Perry menambahkan, inflasi dapat terkendali karena dukungan Anggaran Pendapatan dan Belanja Negara (APBN), salah satunya dalam bentuk subsidi dan kompensasi energi. Penambahan anggaran ini sebesar Rp 349,9 triliun membuat harga bahan bakar minyak jenis Pertalite dan gas elpiji tiga kilogram tidak naik.
”Karena harga energi tidak naik, inflasi domestik juga masih terjaga,” ujarnya.
Perry mengatakan, inflasi diperkirakan bakal melandai pada tahun depan, sekalipun Indeks Harga Konsumen (IHK) pada akhir tahun ini diperkirakan 4,2 persen, melampaui target maksimal sebesar 4 persen.
Meskipun meleset dari perkiraan, Perry menegaskan inflasi inti dan ekspektasi inflasi masih bisa terkendali dalam kisaran 2-4 persen.

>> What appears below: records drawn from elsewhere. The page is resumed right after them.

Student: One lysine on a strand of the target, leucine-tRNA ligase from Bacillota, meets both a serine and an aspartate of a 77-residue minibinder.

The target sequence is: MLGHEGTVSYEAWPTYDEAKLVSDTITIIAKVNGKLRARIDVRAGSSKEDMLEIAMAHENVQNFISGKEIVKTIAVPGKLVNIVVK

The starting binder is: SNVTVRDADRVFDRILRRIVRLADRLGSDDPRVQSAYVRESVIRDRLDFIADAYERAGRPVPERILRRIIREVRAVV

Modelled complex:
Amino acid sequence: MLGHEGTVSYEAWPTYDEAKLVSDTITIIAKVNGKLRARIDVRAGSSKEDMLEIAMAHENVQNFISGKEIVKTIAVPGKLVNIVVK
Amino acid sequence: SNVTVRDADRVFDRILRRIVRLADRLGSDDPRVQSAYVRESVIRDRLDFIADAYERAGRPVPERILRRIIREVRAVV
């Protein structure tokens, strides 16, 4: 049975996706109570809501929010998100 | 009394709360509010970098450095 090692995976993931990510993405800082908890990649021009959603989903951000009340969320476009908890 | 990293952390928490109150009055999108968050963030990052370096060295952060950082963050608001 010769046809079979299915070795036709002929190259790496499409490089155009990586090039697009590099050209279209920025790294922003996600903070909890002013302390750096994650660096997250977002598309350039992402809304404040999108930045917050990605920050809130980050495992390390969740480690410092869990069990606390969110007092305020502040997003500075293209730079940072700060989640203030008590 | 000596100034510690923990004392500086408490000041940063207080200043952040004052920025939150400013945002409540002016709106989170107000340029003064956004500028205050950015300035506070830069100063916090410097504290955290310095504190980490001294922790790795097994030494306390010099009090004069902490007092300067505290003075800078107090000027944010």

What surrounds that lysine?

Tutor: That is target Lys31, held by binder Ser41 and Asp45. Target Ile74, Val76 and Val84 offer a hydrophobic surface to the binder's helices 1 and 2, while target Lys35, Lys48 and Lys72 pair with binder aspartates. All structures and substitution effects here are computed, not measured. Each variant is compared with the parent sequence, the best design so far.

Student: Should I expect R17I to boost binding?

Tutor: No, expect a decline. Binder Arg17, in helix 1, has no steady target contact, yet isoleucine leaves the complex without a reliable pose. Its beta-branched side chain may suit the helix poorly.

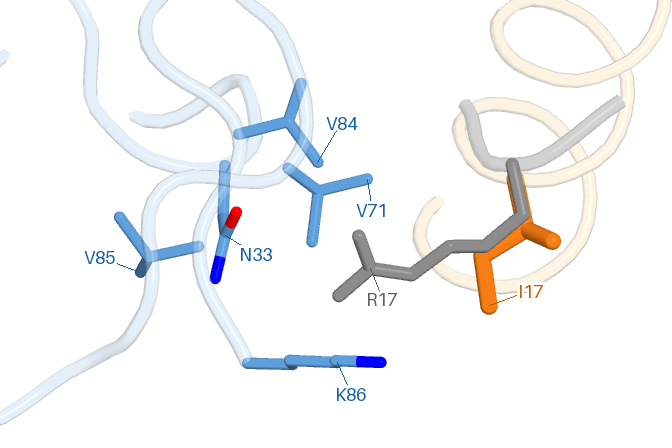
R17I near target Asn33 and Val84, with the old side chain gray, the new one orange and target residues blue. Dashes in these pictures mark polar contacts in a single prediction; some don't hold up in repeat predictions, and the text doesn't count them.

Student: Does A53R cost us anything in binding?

Pendiri sekaligus ekonom senior Indef, Didik J Rachbini, menyampaikan kerja sama global dalam mengendalikan inflasi menjadi penting karena pengelolaan beban utang perlu dilakukan, terutama setelah adanya tren peningkatan suku bunga global.
KOMPAS/RIZA FATHONI
Remaja menggendong anak balita sembari mengamen mengenakan baju badut berkelana di jalan di kawasan Gatot Subroto, Jakarta Selatan, di tengah arus kemacetan lalu lintas pada jam pulang kerja, Kamis (7/4/2022). Kemiskinan membawa anak-anak turun ke jalan mencari tambahan penghasilan untuk menopang hidup mereka sehari-hari.
”Kita perlu mengenali faktor-faktor yang menghambat pertumbuhan ekonomi, utamanya lonjakan inflasi. Pasalnya, inflasi menggerus pendapatan rakyat. Memiskinkan rakyat lapisan terbawah,” ujarnya.
Didik menambahkan, tren lonjakan harga yang melanda dunia saat ini utamanya disebabkan oleh konflik bersenjata antara Ukraina-Rusia. Ia berharap peningkatan kerja sama diplomasi ekonomi bisa dilakukan Pemerintah Indonesia karena kerja sama global dalam pengendalian inflasi menjadi hal yang penting.
”Indonesia bisa meningkatkan kerja sama global dalam diplomasi ekonomi untuk mengatasi stagflasi karena peningkatan produktivitas ekonomi memerlukan ongkos pembiayaan yang murah,” ujarnya.
Didik mengingatkan bahwa peningkatan suku bunga sama artinya dengan kenaikan biaya pembiayaan yang dapat menghambat investasi. Kenaikan suku bunga akan menyebabkan biaya investasi yang ditimbulkan menjadi besar.
”Hal tersebut dapat menghambat pertumbuhan ekonomi dan juga pemulihan ekonomi pasca-pandemi,” ucapnya.
Analis Kebijakan Keuangan dan Pembangunan Senior The Third World Network, Bhumika Muchhala, mengatakan, pemangku kebijakan negara-negara berkembang perlu memitigasi aliran dana keluar akibat tren suku bunga tinggi global melalui penguatan komitmen multilateral dan bilateral.
Salah satu komitmen multilateral penting yang akan menyokong kebutuhan likuiditas negara-negara dengan pendapatan menengah ke bawah adalah komitmen hak penarikan khusus (special drawing rights/SDR) yang menjadi pembahasan dalam forum G20 tahun ini. SDR berperan sebagai suntikan bantuan dana cadangan untuk negara miskin yang membutuhkan.